*TASK DETAILS*. Every line of the entries below that carries the string "acid" should be copied.

*RECORDS PROVIDED*.
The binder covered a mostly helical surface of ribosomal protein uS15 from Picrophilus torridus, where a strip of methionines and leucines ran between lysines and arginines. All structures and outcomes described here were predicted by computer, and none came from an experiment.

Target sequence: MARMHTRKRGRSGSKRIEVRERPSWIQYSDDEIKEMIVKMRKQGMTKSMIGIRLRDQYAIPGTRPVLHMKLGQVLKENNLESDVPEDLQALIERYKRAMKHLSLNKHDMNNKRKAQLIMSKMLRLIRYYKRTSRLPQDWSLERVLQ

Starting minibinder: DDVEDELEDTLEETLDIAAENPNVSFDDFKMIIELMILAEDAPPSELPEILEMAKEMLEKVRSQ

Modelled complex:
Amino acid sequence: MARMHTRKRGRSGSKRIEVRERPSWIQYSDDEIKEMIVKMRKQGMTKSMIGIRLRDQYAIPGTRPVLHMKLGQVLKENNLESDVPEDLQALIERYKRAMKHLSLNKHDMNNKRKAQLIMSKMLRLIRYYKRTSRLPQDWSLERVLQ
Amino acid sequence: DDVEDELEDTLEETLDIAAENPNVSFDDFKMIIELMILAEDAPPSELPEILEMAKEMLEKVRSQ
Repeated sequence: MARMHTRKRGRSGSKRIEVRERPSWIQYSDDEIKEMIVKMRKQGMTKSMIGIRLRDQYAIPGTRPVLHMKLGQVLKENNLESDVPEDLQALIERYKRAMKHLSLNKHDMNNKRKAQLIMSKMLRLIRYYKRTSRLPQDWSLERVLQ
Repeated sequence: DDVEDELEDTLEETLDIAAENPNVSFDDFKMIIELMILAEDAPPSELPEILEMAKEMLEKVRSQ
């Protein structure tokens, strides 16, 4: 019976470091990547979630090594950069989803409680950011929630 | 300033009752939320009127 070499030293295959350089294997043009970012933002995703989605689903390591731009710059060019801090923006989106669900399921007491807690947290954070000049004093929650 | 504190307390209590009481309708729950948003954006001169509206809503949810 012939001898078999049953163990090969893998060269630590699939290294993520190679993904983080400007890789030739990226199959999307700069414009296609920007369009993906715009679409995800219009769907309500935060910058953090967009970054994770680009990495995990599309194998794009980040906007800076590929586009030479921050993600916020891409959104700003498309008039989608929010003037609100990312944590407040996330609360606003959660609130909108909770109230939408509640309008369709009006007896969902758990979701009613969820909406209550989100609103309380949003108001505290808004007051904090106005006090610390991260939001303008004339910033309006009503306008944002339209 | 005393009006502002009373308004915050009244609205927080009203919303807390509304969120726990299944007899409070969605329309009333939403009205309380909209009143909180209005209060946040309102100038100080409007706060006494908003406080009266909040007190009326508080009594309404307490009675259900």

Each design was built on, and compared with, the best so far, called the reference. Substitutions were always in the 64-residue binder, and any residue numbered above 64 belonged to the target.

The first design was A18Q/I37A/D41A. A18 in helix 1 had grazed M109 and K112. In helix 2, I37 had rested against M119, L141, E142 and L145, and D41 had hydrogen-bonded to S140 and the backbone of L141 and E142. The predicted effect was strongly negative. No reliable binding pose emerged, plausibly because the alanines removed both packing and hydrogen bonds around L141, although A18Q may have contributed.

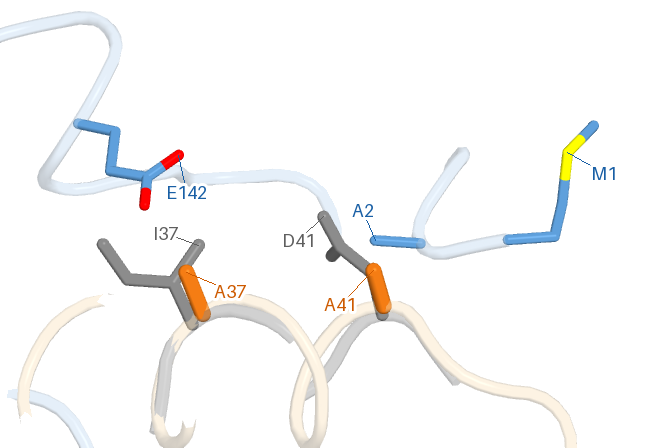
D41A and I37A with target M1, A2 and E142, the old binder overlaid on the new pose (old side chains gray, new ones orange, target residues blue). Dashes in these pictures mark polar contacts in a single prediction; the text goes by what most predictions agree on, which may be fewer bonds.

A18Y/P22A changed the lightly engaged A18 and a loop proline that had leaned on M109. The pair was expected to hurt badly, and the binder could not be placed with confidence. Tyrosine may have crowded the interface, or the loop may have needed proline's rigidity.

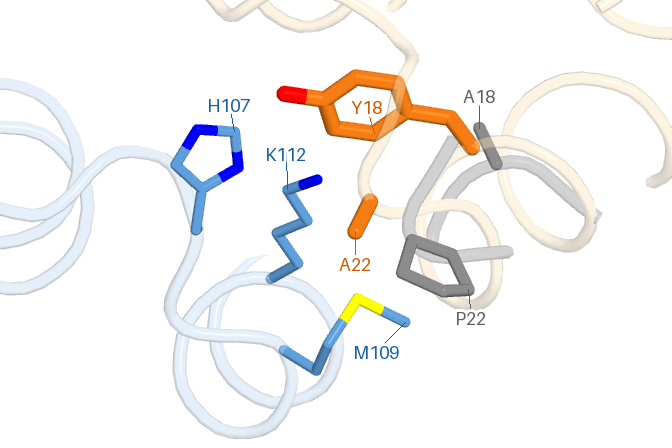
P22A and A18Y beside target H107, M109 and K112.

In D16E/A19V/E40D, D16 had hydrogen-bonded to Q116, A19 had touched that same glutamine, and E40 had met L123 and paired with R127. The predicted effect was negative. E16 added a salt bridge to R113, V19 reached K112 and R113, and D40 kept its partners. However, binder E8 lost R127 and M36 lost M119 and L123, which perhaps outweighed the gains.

*SOLVED EXERCISE*.
Amino acid sequence: MARMHTRKRGRSGSKRIEVRERPSWIQYSDDEIKEMIVKMRKQGMTKSMIGIRLRDQYAIPGTRPVLHMKLGQVLKENNLESDVPEDLQALIERYKRAMKHLSLNKHDMNNKRKAQLIMSKMLRLIRYYKRTSRLPQDWSLERVLQ
Amino acid sequence: DDVEDELEDTLEETLDIAAENPNVSFDDFKMIIELMILAEDAPPSELPEILEMAKEMLEKVRSQ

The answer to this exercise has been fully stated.